The next problem is that straight line paths are problematic for collision testing. I researched the possibility of using Dubins curves4 to represent these paths. Dubins curves are combinations of minimum radius circles and straight lines that have been proved to be the minimum length path of constrained radius between two points with specified directions. Since UAVs have a minimum turn radius, Dubins curves can approximately model the path a UAV can fly. An example of a path using Dubins curves is shown on the right. I discovered that computing the length of these paths is much more intensive than computing the length of a straight line. Recently, I found some research into speeding up this computation5. Some of the published techniques were able to speed up the process by a factor of 10. However, additional techniques that were intended to be even faster turned out to have some flaws. So far, the advantages of the Dubins curves in collision detection are not worth the extra time it takes to compute them. If these additional techniques of computing the lengths of Dubins curves were investigated and the flaws removed, they could become a more useful tool in path planning.
My final goal was to implement this path planner in real time onboard a UAV. I was not able to achieve any significant increase in the speed of the path planner. Considering that the microprocessor onboard the UAV is much slower than the desktop computer where I ran the tests, we cannot currently expect the algorithm to be feasible on a UAV. An additional problem is that in order to plan paths through a terrain, the planner must have access to a terrain map; unfortunately, the autopilot lacks sufficient memory to hold such a map.
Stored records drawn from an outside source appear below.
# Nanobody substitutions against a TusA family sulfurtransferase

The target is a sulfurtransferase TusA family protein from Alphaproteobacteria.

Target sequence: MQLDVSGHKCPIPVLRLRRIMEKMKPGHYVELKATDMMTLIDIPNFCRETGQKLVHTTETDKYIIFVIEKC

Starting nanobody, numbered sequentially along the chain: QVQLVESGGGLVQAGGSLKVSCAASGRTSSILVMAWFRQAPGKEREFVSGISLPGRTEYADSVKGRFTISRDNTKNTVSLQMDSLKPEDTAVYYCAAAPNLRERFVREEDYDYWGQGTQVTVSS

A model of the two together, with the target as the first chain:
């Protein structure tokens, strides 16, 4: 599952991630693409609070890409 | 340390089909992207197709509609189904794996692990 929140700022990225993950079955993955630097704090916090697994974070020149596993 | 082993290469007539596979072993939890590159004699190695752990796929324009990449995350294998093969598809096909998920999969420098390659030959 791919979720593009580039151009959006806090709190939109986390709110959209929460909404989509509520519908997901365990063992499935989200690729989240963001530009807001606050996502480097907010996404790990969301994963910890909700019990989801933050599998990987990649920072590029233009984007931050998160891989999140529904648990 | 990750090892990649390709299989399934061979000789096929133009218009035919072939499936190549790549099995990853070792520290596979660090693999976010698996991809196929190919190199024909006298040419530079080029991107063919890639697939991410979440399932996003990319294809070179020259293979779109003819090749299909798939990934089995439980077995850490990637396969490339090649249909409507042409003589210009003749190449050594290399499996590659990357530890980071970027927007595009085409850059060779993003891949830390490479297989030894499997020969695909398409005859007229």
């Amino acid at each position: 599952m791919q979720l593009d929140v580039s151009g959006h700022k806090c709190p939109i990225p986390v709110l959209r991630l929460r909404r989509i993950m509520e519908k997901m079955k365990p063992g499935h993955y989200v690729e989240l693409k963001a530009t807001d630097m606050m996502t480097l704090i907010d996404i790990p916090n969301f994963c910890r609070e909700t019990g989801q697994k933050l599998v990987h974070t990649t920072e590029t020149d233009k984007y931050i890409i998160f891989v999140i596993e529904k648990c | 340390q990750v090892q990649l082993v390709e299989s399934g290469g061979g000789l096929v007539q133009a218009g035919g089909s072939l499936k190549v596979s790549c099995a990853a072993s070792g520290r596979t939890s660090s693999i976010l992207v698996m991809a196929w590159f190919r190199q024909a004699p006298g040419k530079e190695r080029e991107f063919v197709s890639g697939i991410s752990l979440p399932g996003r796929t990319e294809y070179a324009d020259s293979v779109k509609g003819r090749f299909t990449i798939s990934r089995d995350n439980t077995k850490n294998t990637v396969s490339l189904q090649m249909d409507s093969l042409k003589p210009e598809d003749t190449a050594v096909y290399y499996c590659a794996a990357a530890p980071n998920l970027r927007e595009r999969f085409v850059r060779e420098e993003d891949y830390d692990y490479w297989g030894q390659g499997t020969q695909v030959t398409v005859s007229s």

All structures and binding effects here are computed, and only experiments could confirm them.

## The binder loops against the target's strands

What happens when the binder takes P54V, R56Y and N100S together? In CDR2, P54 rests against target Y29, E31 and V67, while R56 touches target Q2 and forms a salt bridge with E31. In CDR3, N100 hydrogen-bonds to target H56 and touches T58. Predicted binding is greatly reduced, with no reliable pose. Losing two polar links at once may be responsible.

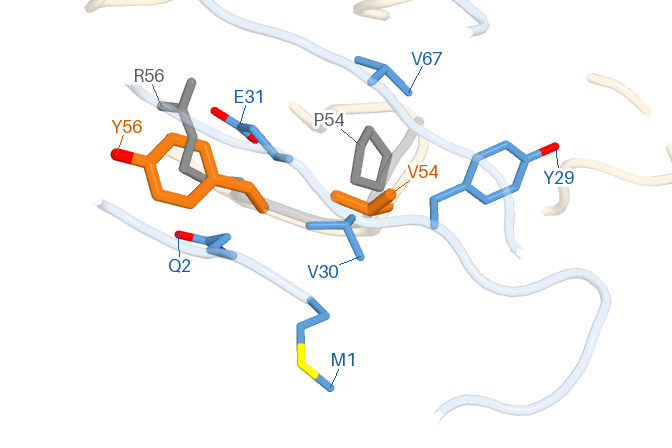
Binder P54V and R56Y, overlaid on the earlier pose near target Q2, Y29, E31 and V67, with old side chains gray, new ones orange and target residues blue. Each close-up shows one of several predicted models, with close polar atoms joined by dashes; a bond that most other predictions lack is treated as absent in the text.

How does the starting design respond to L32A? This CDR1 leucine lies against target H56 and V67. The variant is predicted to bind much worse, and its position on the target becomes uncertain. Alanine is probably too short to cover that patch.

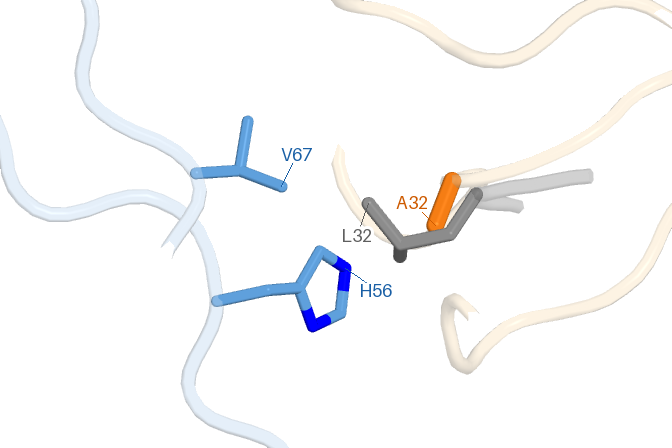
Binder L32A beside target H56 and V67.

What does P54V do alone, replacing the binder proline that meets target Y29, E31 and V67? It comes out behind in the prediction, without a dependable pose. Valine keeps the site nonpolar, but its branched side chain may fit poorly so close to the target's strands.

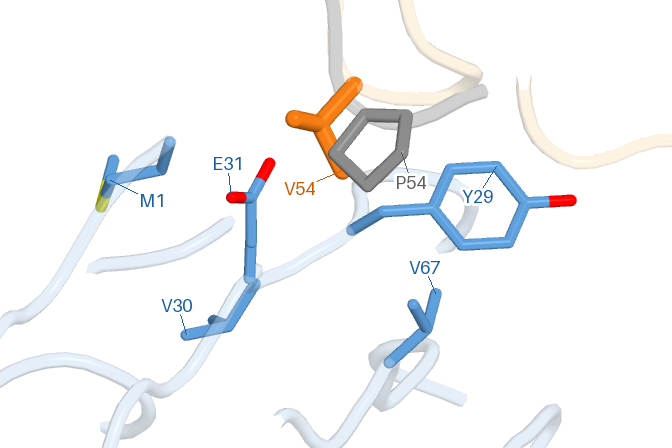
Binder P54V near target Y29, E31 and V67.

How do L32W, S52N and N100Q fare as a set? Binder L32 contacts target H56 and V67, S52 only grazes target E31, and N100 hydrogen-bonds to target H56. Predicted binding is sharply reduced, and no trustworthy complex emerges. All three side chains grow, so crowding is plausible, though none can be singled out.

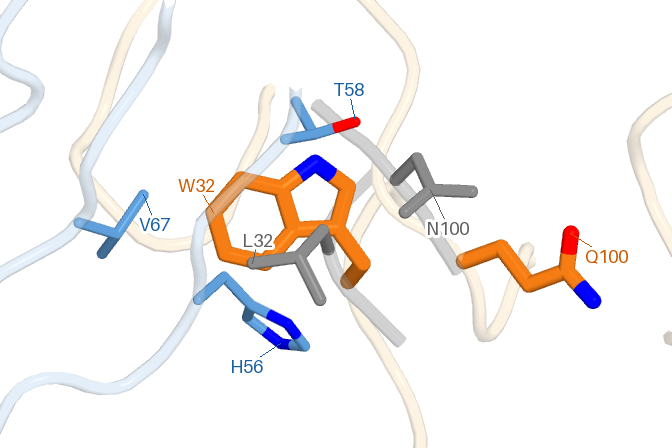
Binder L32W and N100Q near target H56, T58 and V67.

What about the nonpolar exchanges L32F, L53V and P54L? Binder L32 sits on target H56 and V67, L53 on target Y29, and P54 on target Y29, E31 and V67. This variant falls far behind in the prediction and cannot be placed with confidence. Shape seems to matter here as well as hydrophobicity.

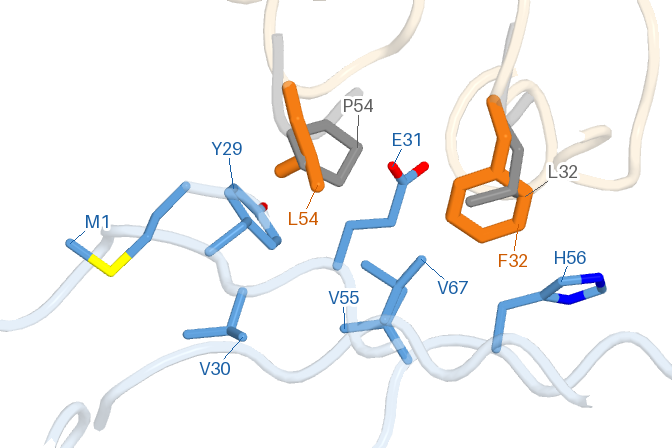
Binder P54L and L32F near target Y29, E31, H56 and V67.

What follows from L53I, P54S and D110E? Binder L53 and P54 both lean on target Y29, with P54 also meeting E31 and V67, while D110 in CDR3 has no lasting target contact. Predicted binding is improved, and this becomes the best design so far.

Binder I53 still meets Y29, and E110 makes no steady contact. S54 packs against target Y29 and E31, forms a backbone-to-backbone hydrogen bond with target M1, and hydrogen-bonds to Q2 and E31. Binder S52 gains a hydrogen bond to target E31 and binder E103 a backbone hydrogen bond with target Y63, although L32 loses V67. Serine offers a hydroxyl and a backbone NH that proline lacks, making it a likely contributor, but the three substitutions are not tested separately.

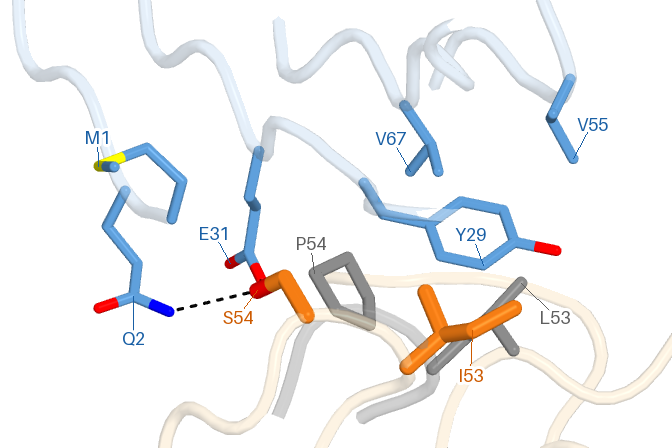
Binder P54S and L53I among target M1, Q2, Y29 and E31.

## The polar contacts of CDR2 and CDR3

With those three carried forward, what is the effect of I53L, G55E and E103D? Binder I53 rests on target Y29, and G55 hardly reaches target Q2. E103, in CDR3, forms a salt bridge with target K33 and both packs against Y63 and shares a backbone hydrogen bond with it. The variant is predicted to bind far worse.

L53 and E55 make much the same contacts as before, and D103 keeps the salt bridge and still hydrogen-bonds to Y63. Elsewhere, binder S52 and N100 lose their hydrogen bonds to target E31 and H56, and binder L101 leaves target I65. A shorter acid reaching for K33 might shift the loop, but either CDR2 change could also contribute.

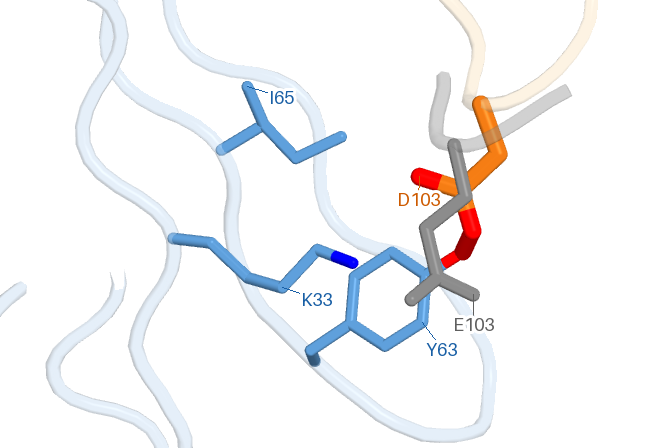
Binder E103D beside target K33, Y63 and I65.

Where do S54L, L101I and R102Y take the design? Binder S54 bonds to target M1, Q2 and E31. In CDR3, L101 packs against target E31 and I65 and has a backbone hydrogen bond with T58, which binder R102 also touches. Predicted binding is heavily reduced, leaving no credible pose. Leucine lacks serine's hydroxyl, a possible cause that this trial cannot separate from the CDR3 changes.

A faster processor and a larger memory space on the autopilot would be necessary to complete this task. We will continue to do our path planning on the ground station and send the resulting path to the UAV. With some continued work, the methods I have studied could become useful in the future.
References
- S. M. LaValle and J. J. Kuffner. Randomized Kinodynamic Planning. International Journal of Robotics Research, 20(5):378-400, May 2001.
- J. B. Saunders, B. Call, A.Curtis, R. W. Beard, T. W. McLain. Static and Dynamic Obstacle Avoidance in Miniature Air Vehicles. In Proc. of “Infotech” Aerospace Conf., September 2005.
- E. Frazzoli, M. A. Dahleh, and E. Feron. Real-time motion planning for agile autonomous vehicles. Journal of Guidance, Control, and Dynamics, 25(1):116-129, January-February 2002.
- L. E. Dubins. On curves of minimal length with a constraint on average curvature, and with prescribed initial and terminal positions and tangents. American Journal of Mathematics, 79:497-516, 1957.
- A. M. Shekl and V. J. Lumelsky. Classification of the Dubins set. Robotics and Autonomous Systems, 34(4):179-202, 2001.